Just thought I’d make an unofficial mark scheme for the MM1B aqa paper. Let me know your opinions on this and whether you agree or disagree good luck everyone!
Just thought I’d make an unofficial mark scheme for the MM1B aqa paper. Let me know your opinions on this and whether you agree or disagree good luck everyone!
Terrific work on an unofficial mark scheme. Do you happen to have the paper?
Aaah I was wondering where this thread had gone - couldn't find it! I walked out of the exam almost trembling at the difficulty of it, my answers were all frantic scribbles and scattered with bits crossed out and desperate attempts to scrape by. Absolutely expected a C or D in it. Got an A! Around 85 ums I think.
First question asked you to work out R which is 520N. Second question asked you for the tension exerted on the trailer which is 1280N. Third question asked to state the tension exerted on the tractor which should be equal to the tension exerted on the trailer which is 1280N.
The full question was: 'A tractor, of mass 3500kg, is used to tow a trailer, of mass 2400kg, across a horizontal field.
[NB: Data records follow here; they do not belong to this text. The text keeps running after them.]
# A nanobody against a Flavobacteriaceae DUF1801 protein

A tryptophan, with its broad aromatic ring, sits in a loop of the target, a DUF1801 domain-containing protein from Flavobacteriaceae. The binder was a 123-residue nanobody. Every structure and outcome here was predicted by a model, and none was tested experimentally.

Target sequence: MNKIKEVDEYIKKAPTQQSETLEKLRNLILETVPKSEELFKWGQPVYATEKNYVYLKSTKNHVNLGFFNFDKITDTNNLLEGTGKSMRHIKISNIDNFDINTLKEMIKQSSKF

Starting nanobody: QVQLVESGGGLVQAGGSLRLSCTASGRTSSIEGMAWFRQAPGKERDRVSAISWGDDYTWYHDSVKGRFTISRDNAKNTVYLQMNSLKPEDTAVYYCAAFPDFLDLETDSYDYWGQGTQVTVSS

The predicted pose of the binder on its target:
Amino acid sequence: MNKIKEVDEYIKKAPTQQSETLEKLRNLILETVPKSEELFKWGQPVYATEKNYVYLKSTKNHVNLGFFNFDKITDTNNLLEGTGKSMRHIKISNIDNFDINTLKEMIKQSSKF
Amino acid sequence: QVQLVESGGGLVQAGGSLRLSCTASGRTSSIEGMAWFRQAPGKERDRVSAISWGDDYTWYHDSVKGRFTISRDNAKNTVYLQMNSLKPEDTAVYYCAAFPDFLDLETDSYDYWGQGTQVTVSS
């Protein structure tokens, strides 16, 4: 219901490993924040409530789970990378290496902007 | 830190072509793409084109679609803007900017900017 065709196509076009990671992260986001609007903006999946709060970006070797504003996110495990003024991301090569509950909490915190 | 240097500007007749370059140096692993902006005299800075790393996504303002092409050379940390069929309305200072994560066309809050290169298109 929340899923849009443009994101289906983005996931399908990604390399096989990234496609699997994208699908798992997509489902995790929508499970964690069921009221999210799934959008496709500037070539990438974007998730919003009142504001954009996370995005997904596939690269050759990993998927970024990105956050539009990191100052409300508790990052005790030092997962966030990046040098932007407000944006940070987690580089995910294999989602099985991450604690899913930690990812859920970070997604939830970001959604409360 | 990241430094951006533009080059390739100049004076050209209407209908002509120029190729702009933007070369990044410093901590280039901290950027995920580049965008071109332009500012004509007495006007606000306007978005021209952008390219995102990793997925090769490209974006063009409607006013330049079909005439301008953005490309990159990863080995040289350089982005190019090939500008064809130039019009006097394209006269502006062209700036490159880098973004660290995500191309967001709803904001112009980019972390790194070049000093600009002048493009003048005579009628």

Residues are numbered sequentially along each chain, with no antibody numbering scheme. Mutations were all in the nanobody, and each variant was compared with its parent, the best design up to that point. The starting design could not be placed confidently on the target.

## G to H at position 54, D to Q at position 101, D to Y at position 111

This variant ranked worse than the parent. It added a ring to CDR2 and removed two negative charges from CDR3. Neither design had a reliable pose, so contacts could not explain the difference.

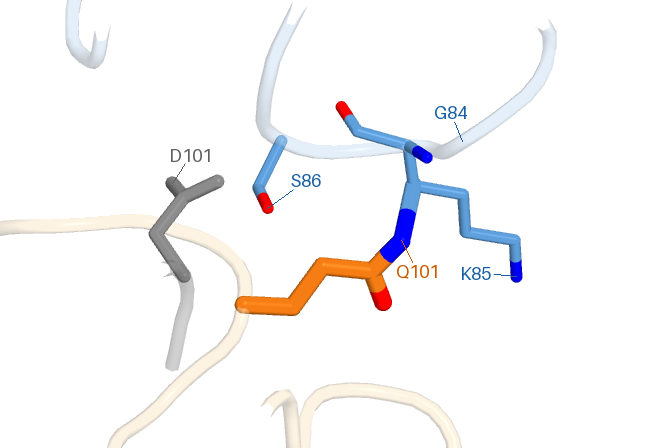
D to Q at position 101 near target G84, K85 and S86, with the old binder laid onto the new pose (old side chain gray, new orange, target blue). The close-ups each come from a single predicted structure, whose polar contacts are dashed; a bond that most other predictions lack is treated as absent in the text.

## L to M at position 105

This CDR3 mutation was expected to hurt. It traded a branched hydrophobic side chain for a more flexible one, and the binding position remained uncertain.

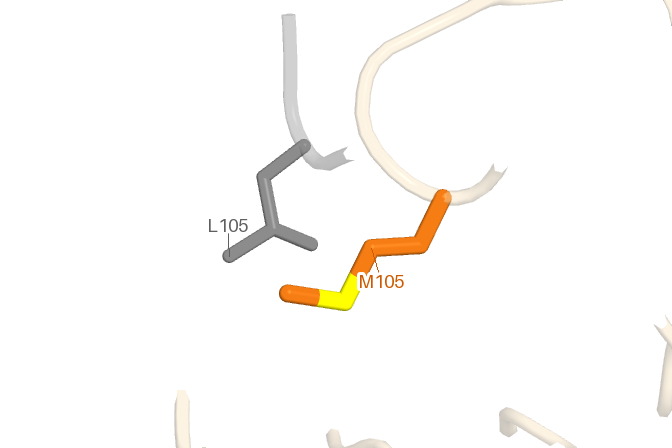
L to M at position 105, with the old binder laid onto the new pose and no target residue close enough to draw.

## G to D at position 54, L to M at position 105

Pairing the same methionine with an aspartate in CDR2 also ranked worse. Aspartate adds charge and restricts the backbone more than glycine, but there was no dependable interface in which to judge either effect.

The trailer is connected to the tractor by a horizontal tow bar. As they move, a constant resistive force of 800 newtons acts on the trailer and a constant resistance force of R newtons acts on the tractor. A forward driving force of 2500 newtons acts on the tractor. The trailer and tractor accelerate at 0.2ms-2.
a) Find R.
b) Find the magnitude of the force that the tow bar exerts on the trailer.
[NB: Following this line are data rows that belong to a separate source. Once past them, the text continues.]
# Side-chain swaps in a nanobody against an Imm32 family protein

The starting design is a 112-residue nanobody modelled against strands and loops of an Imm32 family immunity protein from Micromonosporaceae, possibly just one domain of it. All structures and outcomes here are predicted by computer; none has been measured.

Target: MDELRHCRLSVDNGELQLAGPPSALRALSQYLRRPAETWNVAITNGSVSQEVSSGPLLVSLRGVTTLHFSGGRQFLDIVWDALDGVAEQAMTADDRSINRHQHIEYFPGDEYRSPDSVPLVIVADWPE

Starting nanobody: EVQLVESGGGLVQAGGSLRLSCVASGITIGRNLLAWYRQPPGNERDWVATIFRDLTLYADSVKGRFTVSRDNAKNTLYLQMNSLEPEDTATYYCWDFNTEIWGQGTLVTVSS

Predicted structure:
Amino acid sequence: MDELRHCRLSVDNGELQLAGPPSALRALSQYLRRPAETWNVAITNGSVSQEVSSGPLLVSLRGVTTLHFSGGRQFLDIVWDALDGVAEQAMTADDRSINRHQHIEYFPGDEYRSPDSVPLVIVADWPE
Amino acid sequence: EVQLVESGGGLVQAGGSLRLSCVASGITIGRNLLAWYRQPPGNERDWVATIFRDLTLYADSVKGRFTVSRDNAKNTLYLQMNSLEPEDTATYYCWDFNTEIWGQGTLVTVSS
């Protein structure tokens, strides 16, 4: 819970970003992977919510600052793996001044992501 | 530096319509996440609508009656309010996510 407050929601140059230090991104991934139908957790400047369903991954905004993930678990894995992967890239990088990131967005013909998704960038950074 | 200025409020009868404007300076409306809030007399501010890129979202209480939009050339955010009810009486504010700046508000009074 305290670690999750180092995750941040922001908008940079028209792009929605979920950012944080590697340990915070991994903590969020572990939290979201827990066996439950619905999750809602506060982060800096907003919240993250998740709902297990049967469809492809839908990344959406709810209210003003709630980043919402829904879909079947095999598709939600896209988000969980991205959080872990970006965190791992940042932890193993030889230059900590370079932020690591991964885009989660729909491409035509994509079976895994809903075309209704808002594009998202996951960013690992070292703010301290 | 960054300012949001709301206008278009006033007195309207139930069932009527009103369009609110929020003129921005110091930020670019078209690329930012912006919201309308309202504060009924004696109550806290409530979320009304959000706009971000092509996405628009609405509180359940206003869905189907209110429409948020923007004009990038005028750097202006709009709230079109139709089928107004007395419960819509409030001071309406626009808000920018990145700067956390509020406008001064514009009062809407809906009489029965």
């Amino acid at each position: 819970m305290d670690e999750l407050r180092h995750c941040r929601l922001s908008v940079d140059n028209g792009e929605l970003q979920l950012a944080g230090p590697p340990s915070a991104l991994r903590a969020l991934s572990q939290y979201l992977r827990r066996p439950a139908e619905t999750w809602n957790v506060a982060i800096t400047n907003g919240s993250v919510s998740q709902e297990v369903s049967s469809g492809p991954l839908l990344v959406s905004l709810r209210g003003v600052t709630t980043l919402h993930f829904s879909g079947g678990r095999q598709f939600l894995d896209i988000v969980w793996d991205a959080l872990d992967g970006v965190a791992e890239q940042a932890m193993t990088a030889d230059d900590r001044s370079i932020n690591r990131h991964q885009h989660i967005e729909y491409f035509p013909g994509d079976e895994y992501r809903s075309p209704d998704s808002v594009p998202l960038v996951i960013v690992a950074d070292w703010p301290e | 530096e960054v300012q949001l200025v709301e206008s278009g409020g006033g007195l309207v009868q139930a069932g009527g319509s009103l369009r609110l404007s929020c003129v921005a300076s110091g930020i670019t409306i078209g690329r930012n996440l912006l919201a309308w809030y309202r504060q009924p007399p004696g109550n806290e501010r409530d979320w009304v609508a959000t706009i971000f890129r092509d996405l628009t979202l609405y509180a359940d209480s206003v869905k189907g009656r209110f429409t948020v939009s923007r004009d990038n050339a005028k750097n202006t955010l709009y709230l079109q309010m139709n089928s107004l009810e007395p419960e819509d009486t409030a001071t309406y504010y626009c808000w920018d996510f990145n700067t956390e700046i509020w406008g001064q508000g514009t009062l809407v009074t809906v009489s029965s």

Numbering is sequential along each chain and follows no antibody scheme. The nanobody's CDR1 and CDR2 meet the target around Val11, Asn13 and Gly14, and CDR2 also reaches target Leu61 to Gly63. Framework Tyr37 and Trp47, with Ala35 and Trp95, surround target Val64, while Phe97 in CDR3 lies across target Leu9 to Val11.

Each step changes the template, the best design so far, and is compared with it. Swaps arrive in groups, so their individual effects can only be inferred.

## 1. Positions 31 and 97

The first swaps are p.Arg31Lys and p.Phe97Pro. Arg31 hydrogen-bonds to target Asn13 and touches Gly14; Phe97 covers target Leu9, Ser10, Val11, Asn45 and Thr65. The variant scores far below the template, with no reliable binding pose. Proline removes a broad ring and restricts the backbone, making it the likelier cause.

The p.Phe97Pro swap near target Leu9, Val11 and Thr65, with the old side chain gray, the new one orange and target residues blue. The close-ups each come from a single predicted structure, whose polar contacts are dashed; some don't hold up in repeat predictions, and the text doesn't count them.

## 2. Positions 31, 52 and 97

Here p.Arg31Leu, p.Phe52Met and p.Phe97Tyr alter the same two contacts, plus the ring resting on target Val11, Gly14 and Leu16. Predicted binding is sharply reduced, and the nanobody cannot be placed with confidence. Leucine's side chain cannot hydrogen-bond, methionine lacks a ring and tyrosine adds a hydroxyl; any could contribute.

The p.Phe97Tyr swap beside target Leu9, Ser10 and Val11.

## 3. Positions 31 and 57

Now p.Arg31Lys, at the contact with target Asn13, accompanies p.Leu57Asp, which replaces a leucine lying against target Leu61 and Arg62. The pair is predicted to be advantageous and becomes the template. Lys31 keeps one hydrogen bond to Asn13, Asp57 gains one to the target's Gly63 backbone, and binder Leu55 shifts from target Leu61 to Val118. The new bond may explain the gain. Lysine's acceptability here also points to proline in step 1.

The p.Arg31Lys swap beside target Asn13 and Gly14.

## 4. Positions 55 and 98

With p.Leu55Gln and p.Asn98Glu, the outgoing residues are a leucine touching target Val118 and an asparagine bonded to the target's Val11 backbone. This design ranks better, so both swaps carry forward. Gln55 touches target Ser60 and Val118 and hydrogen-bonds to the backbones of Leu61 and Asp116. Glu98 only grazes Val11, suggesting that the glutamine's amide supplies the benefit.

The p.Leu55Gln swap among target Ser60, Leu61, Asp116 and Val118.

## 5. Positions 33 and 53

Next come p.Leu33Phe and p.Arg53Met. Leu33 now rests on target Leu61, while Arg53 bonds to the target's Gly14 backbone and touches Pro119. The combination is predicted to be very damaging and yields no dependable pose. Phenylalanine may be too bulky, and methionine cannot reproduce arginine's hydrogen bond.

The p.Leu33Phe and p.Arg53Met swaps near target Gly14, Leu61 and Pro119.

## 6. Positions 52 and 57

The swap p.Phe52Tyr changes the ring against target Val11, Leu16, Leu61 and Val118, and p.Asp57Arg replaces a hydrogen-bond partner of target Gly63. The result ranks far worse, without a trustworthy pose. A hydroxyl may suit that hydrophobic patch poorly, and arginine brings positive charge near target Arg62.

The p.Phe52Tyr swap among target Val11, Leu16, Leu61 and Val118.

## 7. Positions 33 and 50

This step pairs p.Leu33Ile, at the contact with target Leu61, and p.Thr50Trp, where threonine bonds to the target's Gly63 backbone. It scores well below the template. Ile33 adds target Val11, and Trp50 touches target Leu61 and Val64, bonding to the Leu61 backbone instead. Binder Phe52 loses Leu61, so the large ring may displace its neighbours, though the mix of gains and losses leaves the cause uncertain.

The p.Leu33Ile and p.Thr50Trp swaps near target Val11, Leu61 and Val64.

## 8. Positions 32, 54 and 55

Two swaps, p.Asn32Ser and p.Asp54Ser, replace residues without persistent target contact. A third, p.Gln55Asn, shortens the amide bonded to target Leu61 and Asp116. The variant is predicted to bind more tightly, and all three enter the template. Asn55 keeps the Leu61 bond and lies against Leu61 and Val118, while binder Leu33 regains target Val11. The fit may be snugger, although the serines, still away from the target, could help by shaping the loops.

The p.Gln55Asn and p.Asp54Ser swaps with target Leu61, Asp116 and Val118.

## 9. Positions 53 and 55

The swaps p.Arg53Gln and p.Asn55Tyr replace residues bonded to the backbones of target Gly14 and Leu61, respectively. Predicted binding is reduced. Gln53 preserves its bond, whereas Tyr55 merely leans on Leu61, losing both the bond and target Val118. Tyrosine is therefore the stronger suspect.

c) State the magnitude that the tow bar exerts on the tractor.'
For part (a):
Using F=ma and taking the mass of both the tractor and the trailer,
Driving force - resistive forces = mass x acceleration
2500 - 800 - R = (2400 + 3500) x 0.2
Rearranging for R,
R = 2500 - 800 - (2400 + 3500) x 0.2 R = 520N
For part (b):
Using F=ma but focussing on only the trailer this time,
Forward force - resistive forces = mass x acceleration
T - 800 = 2400 x 0.2
Rearranging for T,
T = 800 + 2400 x 0.2 T = 1280N
For part (c):
The tension exerted by the tow bar on the tractor and trailer must be equal therefore the force exerted by the tow bar on the tractor is also 1280N.